И именно поэтому она не может сосредоточиться ни на одном.
Она успела перечитать первую строку отчёта уже пять раз. В первый раз не поняла смысла. Во второй — решила, что устала. В третий — заметила, что чернила в одном месте легли неровно. В четвёртый — подумала, что Тома обязательно заметил бы это и, скорее всего, предложил бы переписать страницу до того, как Аято увидит. В пятый — окончательно признала, что всё равно думает не об отчёте.
Её взгляд то и дело возвращается к двери.
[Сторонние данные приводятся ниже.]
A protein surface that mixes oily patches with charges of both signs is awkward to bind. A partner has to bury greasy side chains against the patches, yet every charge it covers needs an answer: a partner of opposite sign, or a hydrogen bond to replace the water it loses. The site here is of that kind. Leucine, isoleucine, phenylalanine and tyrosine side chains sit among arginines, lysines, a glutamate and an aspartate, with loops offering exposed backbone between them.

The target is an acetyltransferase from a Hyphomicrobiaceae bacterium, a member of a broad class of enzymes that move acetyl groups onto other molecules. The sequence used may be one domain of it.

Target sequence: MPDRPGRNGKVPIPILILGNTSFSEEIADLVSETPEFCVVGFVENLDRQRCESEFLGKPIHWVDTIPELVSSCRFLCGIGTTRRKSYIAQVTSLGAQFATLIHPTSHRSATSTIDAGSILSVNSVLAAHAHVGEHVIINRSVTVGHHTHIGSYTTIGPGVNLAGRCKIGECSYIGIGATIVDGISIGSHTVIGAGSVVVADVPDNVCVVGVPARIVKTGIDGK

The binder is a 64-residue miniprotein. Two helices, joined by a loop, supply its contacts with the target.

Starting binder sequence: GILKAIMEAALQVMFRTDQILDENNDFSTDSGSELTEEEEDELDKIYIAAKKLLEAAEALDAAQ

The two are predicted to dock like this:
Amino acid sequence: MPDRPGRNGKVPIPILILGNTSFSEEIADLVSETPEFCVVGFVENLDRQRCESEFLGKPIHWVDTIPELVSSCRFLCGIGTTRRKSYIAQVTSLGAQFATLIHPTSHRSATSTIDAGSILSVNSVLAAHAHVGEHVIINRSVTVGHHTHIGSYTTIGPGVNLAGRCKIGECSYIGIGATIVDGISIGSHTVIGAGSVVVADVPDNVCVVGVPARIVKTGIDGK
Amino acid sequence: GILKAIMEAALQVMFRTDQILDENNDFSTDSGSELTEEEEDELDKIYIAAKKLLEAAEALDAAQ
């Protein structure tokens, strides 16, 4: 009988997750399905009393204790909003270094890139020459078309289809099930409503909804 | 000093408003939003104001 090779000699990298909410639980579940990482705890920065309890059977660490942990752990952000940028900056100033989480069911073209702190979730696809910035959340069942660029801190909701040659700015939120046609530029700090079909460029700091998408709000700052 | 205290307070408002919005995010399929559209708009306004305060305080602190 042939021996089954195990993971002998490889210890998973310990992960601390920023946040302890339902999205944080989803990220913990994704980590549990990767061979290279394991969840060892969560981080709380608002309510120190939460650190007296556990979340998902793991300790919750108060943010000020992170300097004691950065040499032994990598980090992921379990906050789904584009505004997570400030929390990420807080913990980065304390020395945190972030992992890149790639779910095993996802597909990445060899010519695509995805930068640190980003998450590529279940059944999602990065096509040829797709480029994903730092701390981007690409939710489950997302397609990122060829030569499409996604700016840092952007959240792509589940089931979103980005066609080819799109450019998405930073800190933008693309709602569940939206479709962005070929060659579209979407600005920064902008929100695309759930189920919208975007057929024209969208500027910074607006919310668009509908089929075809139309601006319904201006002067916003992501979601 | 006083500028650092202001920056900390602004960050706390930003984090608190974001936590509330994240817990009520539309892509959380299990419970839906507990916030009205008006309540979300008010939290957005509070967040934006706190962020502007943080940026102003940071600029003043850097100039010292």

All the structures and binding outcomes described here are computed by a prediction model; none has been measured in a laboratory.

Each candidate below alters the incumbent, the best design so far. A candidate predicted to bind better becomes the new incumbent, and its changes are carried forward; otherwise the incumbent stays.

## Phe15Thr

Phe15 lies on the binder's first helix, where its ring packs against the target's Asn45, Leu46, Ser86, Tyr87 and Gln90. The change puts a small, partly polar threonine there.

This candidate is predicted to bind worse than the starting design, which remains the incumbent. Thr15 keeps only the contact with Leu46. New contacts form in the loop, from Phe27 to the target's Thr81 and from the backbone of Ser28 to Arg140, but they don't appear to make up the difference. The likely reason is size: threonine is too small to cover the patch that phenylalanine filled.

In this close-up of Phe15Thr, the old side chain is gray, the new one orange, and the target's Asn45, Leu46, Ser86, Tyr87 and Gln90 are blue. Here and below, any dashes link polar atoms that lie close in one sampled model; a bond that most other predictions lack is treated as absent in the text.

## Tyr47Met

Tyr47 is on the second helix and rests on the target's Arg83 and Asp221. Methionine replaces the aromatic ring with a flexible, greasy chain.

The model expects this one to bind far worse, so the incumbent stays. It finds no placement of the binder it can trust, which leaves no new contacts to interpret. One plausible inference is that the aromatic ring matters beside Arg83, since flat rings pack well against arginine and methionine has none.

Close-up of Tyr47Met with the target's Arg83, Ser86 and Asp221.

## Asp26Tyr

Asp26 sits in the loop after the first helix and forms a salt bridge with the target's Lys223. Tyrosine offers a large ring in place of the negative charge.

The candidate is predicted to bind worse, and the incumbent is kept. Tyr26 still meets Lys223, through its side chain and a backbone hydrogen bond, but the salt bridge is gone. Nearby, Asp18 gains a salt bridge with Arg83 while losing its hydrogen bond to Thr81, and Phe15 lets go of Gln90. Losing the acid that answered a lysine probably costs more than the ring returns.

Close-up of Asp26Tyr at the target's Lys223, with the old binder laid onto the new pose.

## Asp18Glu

Сегодня Тома должен вернуться из Ли Юэ.
Он уехал всего на несколько дней — по поручению комиссии, с письмами, просьбами, списками товаров и важными мелочами, которые всегда каким-то чудесным образом держатся в его голове лучше, чем у всех остальных. Для любого другого человека это обычная поездка. Не первая и уж точно не последняя. Дом Камисато не перестаёт работать из-за того, что один управляющий поехал в другую страну. Слуги продолжают приносить чай, садовники продолжают подрезать ветви, Аято продолжает исчезать в самый неподходящий момент, оставляя за собой такое количество бумаг, что сама возможность его спокойного существования начинает казаться издевательством над здравым смыслом.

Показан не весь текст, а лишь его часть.